Начнем с вопроса: как соотносятся Одесса “Одесских рассказов” с Одессой реальной? “Одесса — очень скверный город. Это всем известно”. Это первые строки автобиографических заметок Бабеля, которые он озаглавил “Мои листки”. “Вместо “большая разница” там говорят “две большие разницы”, и еще — “тудою-сюдою”. Мне же кажется, что можно много сказать хорошего об этом значительном и очаровательнейшем городе Российской империи”.

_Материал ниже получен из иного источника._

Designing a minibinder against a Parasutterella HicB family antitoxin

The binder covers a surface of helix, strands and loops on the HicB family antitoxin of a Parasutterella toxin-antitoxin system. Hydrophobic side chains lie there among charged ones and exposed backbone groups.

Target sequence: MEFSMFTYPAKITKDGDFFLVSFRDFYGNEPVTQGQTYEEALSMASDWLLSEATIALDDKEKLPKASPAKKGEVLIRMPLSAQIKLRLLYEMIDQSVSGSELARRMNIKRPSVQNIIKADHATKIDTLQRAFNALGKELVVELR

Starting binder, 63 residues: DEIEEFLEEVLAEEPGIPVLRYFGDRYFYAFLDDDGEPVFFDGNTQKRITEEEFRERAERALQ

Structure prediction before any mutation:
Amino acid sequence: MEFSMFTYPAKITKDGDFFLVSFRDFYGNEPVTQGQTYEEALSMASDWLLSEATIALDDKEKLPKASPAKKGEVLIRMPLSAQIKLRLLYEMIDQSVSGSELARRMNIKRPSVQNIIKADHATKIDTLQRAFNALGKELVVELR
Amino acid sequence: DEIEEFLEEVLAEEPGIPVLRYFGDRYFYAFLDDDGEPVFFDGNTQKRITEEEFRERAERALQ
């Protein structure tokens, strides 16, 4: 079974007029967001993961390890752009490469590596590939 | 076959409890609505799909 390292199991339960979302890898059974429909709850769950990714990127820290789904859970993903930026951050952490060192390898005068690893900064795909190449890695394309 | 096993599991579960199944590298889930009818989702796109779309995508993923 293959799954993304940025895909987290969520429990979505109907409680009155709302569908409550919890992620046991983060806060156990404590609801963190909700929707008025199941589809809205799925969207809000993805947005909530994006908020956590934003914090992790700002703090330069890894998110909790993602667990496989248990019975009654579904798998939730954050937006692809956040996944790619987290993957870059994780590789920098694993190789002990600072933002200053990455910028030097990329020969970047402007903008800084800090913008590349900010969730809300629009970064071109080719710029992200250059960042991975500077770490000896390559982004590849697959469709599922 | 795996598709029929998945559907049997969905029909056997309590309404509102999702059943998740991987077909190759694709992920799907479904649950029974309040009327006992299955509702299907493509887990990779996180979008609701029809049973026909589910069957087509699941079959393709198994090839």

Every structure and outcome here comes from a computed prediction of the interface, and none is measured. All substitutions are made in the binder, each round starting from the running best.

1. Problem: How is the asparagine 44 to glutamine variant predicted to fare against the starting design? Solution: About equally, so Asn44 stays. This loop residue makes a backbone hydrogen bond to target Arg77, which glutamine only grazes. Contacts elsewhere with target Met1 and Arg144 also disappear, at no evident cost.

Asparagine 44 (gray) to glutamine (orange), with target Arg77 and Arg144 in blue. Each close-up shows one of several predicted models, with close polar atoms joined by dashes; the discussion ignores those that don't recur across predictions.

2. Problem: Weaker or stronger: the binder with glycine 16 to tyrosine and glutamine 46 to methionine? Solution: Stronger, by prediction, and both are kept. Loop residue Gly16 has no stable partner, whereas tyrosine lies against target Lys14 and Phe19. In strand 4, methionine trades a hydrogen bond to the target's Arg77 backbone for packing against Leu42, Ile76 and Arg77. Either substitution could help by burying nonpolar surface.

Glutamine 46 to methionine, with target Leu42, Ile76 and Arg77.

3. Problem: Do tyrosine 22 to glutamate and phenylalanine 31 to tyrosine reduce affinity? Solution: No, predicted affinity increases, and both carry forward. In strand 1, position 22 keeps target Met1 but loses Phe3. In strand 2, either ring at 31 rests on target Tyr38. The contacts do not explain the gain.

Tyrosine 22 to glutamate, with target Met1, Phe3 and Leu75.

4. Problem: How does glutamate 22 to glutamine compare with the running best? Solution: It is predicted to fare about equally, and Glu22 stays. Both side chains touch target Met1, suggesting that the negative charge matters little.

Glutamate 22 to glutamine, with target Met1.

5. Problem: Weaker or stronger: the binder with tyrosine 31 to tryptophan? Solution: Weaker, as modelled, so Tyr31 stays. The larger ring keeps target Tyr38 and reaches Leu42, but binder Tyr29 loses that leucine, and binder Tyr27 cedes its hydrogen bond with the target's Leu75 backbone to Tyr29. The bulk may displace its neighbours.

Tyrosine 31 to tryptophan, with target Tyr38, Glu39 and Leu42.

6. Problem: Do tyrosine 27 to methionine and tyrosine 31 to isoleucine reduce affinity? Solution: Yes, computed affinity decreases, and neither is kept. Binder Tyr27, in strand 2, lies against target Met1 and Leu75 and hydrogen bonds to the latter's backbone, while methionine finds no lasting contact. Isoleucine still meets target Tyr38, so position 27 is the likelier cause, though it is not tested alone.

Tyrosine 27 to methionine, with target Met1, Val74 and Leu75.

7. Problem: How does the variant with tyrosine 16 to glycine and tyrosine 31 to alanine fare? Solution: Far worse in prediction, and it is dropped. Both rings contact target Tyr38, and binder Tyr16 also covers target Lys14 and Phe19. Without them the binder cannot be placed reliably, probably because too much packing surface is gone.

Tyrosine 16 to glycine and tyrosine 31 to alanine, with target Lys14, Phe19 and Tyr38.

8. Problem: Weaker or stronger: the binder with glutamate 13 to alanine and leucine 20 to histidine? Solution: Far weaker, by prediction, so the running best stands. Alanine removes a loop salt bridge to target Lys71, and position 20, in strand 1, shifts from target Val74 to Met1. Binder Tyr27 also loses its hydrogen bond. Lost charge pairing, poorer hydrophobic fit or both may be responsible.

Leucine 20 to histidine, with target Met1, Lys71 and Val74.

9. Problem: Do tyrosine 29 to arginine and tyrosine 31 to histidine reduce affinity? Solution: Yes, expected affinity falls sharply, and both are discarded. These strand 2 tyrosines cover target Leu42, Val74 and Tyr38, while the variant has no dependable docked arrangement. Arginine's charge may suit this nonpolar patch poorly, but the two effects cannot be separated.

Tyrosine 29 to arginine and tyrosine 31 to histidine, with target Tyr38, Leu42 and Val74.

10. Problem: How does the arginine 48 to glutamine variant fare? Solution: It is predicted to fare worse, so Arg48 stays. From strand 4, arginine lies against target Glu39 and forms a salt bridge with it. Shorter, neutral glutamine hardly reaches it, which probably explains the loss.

Итак, Бабель начал за упокой, а продолжил за здравие. И далее — в том же величальном духе: “Подумайте: город в котором легко жить, в котором ясно жить. Половину населения его составляют евреи, а евреи — это народ, который несколько очень простых вещей очень хорошо затвердил. Первое: они женятся для того, чтобы не быть одинокими. Второе: любят для того, чтобы жить в веках. Третье: копят деньги для того, чтобы иметь дома и дарить женам каракулевые жакеты. Четвертое: чадолюбивы, потому что это же очень хорошо и нужно — любить своих детей”.

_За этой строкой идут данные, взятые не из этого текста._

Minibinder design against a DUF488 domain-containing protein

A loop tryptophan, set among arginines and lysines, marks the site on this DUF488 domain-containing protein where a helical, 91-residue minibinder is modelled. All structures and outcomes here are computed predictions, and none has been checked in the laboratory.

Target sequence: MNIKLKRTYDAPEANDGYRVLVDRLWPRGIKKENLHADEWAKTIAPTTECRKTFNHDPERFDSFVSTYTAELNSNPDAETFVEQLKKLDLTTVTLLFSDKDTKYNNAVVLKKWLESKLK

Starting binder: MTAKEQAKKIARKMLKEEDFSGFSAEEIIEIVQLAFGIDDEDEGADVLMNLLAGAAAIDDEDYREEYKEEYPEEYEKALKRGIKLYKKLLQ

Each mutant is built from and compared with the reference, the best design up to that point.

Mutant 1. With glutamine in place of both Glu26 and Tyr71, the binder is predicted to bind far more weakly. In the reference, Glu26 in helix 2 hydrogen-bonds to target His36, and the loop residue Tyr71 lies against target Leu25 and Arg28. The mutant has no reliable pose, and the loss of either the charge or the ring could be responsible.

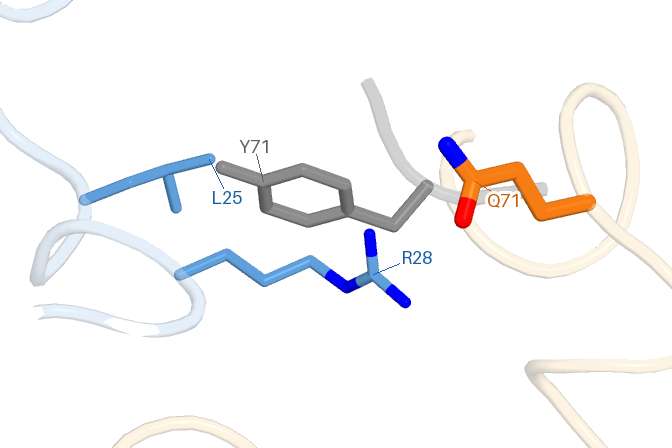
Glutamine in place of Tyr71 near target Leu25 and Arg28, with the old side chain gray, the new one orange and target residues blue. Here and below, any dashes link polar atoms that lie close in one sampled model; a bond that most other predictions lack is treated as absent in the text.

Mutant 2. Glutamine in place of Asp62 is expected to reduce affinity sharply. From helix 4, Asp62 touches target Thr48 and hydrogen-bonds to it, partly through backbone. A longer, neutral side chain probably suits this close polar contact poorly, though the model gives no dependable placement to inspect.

Это, по существу, некое замещение десяти заповедей Моисея, но фамильярно-одомашненых и редуцированных до самых первичных начал, фундаментальных столпов, онтологических корней. Эти заповеди испокон веку служили духовным оплотом гонимого народа, и в Одессе, куда евреев привела судьба (и высочайшее дозволение Екатерины Второй), они, видимо, действовали вполне результативно. Не случайно же Бабель констатирует: “Бедных евреев из Одессы очень пугают губернаторы и циркуляры, но сбить их с позиции нелегко, очень уж стародавняя позиция. В значительной степени их усилиями создалась та атмосфера легкости и ясности, которая окружает Одессу”.
Но каким образом сохраняется эта система духовного самосохранения (да и физического выживания) народа без ущерба для своих скрижалей в оскорбительных и унизительных условиях — “черта оседлости”, процентная норма, погромы?.. И, главное, удается ли народу сберечь верность этим заповедям на самом деле? Вот о чем заставляют задумываться “Одесские рассказы”.
Четыре новеллы: “Король”, “Как это делалось в Одессе”, “Отец” и “Любка Казак” — образуют очень своеобразное единство. Сквозной сюжет едва намечен, хронологическая канва спутана, есть даже сюжетные “накладки” (в рассказе “Как это делалось в Одессе” Беня Крик женится на Циле, дочери Эйхбаума, а в рассказе “Отец” он холостяк, которого “окрутили” с Баськой, дочерью Фроима Грача).. Но все равно эти четыре рассказа крепко сращены, образуя ту целостность, которая может разрастаться, но уже не может распадаться. Основа этой целостности — Молдаванка.
Хронотоп Молдаванки — это еще одна “сокращенная Вселенная” Бабеля. (Первая была в “Конармии”: “черта оседлости” — от Житомира до Хотина и от Новоград-Волынска до Замостья.) Молдаванка — это тот космос, в котором протекает жизнь всех персонажей “Одесских рассказов”, где совершаются со-бытия их бытия.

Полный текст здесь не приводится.